Тишина стала гнетущей, давящей… я видел, его подбородок спрятался в шее, он потемнел – и не сводил с нее глаз… Она выдержала этот взгляд, лицо было все так же неподвижно, – как у Богини, – потом повернулась и вышла, тем же путем, что пришла; и все подняли кулак ко лбу, отдавая ей дань почтения. Я сделал то же. Всегда надо почитать богов тех мест, куда попал; где бы ты ни был – всегда.
Царедворцы покинули храм. Было видно, как они заговорили, едва шагнув за двери: оживленно, но настороженно, с оглядкой. Астерион подошел к Лукию, мотнул головой в нашу сторону, отдал какое-то распоряжение… Лукий низко поклонился… Казалось, его ударило каким-то новым ужасом: не так он кланялся до сих пор. А я – я стоял прямо и ждал: думал, услышу сейчас, что меня ждет. Но наш новый хозяин повернулся на каблуках и вышел, даже не взглянув на меня.
Журавли тоже на меня не смотрели – стояли все, опустив глаза. А как мне им в глаза смотреть? Ведь все они платят за мою гордость… Но как бы я отрекся от Посейдона?! Ведь бог оставил бы меня!..
Теперь мне стало ясно, почему лишь самые богатые аристократы приехали в порт. Они могли позволить себе роскошь посвятить плясуна от своего имени и хотели выбрать такого, чтобы тот их не посрамил. Этот ритуал в храме был торжествен и суров; он возник, наверное, еще в те далекие времена, когда они относились к своим богам с большей серьезностью. А там, в порту, они смогли хорошенько рассмотреть нас и оценить.
Я совсем рехнулся, когда решил, что оскорбление помешает ему купить нас. Наоборот, он купил меня в отместку, в этом я не сомневался. Но остальных?.. Почему, зачем?..
Я пытался сообразить, есть ли хоть какой-то шанс спастись хоть кому-нибудь, если мы сейчас попытаемся бежать, но тут вошел молодой мужчина и подошел к Лукию.
– Я опоздал? Простите. Я забираю их от вас.
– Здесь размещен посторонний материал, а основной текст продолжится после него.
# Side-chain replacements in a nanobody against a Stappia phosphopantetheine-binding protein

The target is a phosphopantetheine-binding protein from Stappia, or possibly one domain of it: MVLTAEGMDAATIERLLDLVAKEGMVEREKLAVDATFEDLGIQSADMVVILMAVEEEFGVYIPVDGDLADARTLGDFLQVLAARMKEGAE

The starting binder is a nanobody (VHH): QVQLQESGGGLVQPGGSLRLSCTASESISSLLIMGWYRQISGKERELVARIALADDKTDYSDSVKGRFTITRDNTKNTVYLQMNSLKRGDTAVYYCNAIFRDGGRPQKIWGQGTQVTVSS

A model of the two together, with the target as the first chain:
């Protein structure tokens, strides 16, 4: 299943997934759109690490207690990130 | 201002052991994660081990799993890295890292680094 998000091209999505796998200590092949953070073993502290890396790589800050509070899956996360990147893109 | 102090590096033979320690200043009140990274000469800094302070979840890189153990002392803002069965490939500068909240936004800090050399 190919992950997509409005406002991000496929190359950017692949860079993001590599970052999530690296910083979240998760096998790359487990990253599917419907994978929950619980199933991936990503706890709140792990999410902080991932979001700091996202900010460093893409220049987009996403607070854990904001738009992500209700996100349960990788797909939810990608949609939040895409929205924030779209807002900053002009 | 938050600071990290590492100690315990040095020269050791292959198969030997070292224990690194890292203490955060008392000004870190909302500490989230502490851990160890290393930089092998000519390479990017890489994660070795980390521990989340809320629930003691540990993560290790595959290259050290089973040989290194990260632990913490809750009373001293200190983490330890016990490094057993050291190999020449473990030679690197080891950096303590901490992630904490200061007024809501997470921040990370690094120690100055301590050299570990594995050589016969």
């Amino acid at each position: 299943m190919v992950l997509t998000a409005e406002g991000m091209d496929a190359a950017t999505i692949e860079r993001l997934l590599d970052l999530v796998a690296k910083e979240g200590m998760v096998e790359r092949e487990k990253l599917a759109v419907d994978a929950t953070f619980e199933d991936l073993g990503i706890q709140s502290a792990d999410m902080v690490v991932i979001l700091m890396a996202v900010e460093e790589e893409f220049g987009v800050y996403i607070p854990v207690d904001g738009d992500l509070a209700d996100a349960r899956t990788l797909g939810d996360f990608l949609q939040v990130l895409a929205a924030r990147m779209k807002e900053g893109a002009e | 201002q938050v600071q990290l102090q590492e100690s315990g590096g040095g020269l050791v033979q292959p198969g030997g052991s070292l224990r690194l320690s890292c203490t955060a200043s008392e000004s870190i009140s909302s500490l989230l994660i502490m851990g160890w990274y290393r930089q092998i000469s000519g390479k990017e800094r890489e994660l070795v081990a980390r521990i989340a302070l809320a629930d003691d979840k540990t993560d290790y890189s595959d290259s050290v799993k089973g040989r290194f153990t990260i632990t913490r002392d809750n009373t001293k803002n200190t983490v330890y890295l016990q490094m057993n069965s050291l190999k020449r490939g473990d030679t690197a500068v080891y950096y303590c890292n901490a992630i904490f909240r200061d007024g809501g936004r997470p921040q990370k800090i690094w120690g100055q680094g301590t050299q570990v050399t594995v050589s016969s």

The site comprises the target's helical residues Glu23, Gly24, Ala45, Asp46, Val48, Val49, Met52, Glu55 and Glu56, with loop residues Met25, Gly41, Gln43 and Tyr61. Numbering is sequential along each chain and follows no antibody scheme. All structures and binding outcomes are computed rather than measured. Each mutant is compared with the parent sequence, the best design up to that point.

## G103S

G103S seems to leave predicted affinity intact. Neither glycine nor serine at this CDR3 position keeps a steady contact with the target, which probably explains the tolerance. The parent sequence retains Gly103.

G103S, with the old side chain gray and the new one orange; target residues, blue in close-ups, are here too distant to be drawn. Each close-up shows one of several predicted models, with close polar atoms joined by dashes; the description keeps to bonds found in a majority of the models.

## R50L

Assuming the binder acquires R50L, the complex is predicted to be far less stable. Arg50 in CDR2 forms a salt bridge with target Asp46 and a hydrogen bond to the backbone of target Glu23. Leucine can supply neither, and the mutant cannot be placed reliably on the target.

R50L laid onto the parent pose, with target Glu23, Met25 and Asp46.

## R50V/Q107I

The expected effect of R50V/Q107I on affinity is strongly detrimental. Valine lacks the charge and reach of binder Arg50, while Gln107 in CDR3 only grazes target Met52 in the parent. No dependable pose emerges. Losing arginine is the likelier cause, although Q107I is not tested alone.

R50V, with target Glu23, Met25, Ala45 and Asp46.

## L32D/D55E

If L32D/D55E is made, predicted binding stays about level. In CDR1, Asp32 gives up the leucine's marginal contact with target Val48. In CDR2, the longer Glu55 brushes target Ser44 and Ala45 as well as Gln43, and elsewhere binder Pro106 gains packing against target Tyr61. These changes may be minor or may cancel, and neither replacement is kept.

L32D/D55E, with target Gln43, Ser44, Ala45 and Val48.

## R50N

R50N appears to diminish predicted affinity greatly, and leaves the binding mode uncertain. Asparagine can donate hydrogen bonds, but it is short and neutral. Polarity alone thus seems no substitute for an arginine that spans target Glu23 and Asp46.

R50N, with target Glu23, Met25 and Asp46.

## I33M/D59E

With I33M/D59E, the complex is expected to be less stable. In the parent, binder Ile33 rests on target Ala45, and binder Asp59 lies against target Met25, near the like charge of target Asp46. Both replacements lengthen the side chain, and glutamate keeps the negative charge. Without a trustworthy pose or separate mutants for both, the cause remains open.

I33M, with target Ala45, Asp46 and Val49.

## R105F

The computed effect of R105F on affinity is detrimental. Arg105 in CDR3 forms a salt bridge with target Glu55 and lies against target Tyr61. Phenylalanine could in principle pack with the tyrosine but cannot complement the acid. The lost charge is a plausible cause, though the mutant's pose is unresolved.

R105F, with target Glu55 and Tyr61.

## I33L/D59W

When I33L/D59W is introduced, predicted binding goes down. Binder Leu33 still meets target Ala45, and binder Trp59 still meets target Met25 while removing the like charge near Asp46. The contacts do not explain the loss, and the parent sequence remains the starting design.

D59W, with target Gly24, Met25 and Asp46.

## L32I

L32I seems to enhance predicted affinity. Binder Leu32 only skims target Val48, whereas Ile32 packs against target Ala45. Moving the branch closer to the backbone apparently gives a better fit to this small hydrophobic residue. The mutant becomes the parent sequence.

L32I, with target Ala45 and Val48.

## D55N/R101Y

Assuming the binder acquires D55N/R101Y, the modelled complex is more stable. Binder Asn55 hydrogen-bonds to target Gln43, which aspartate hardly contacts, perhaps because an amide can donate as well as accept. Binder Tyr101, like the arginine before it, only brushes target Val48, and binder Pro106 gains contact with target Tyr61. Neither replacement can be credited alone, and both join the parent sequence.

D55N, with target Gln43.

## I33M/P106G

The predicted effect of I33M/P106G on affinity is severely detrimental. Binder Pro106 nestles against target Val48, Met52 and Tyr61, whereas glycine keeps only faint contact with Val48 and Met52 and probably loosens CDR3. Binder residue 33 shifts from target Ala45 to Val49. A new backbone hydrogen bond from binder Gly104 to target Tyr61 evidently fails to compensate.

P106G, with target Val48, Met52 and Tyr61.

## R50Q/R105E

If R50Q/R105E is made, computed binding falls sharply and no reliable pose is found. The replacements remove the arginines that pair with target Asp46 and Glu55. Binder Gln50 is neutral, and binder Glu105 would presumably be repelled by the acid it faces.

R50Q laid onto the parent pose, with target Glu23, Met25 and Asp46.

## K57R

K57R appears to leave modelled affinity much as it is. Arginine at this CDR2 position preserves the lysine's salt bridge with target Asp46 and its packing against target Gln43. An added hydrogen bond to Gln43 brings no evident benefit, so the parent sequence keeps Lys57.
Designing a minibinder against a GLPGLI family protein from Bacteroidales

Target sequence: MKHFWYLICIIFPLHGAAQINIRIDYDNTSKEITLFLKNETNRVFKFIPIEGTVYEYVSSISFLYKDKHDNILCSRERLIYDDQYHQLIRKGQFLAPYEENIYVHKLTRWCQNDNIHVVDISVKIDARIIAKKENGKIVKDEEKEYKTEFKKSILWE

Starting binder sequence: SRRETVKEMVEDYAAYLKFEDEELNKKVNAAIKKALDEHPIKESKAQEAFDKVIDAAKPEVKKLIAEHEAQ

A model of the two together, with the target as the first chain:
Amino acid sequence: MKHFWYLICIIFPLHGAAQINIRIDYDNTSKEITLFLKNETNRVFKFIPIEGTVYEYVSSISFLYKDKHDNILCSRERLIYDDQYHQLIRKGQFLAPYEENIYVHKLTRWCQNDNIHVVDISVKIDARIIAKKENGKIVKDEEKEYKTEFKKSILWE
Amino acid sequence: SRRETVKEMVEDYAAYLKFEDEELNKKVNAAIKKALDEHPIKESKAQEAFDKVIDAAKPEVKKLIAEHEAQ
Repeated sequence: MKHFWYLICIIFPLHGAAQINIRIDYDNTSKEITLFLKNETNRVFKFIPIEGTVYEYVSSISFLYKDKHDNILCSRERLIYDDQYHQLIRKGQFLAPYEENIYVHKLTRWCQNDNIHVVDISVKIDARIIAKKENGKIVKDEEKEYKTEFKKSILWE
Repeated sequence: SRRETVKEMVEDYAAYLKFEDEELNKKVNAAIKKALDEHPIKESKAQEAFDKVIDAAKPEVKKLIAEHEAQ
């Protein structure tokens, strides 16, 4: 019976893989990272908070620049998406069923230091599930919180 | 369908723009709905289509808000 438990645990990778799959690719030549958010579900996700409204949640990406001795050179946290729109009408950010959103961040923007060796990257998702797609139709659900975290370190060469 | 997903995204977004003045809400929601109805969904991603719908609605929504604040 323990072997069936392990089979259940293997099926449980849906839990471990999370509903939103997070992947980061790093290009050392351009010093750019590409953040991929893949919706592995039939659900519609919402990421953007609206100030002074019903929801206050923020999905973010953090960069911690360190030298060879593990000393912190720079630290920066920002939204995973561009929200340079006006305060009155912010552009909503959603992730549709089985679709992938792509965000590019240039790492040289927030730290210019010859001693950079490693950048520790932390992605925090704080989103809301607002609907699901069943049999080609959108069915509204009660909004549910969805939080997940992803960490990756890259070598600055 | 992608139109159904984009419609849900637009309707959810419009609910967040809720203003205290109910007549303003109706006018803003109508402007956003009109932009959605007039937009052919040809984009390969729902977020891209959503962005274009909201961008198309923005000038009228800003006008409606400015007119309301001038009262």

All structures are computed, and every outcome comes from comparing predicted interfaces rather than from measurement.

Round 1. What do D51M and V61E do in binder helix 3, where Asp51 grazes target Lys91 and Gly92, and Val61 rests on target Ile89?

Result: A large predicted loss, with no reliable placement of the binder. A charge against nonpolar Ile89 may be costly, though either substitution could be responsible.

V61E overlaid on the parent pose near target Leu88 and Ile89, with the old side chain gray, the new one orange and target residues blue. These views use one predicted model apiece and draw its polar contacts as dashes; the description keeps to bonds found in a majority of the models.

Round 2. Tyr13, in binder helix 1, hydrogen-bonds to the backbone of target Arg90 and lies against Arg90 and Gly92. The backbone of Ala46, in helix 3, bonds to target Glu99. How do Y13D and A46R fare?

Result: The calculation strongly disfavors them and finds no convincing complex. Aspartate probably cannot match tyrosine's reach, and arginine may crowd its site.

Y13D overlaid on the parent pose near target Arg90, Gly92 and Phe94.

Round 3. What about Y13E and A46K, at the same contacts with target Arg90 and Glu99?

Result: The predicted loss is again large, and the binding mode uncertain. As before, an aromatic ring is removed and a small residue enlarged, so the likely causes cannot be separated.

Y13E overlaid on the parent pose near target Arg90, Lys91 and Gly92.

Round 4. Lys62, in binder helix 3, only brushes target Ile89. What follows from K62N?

Говорил он легко, беспечно, – видно было, что исполняет свои обычные обязанности, – и я пошел за ним следом; а остальные за мной.
Мы снова шли по коридорам, лестницам, террасам… пересекли большой открытый двор… Потом за низким входом начался новый переход, с уклоном вниз… И я услышал какой-то звук; сначала тихо, невнятно. Прислушался – и ощутил на руке холодные пальцы. Это была Хриза, но она молчала; и все остальные затаили дыхание. Где-то, в пустом помещении, ревел бык. Он бушевал, и стены многократно отражали его крик, – а мы шли как раз навстречу этому реву.
Я глянул на человека, который вел нас. Он шел беззаботно и не казался ни грустным, ни веселым – просто был занят чем-то своим… Я погладил Хризе руку и сказал для всех: "Это не ярость. Прислушайтесь". Теперь мы подошли ближе, так что я мог расслышать его голос.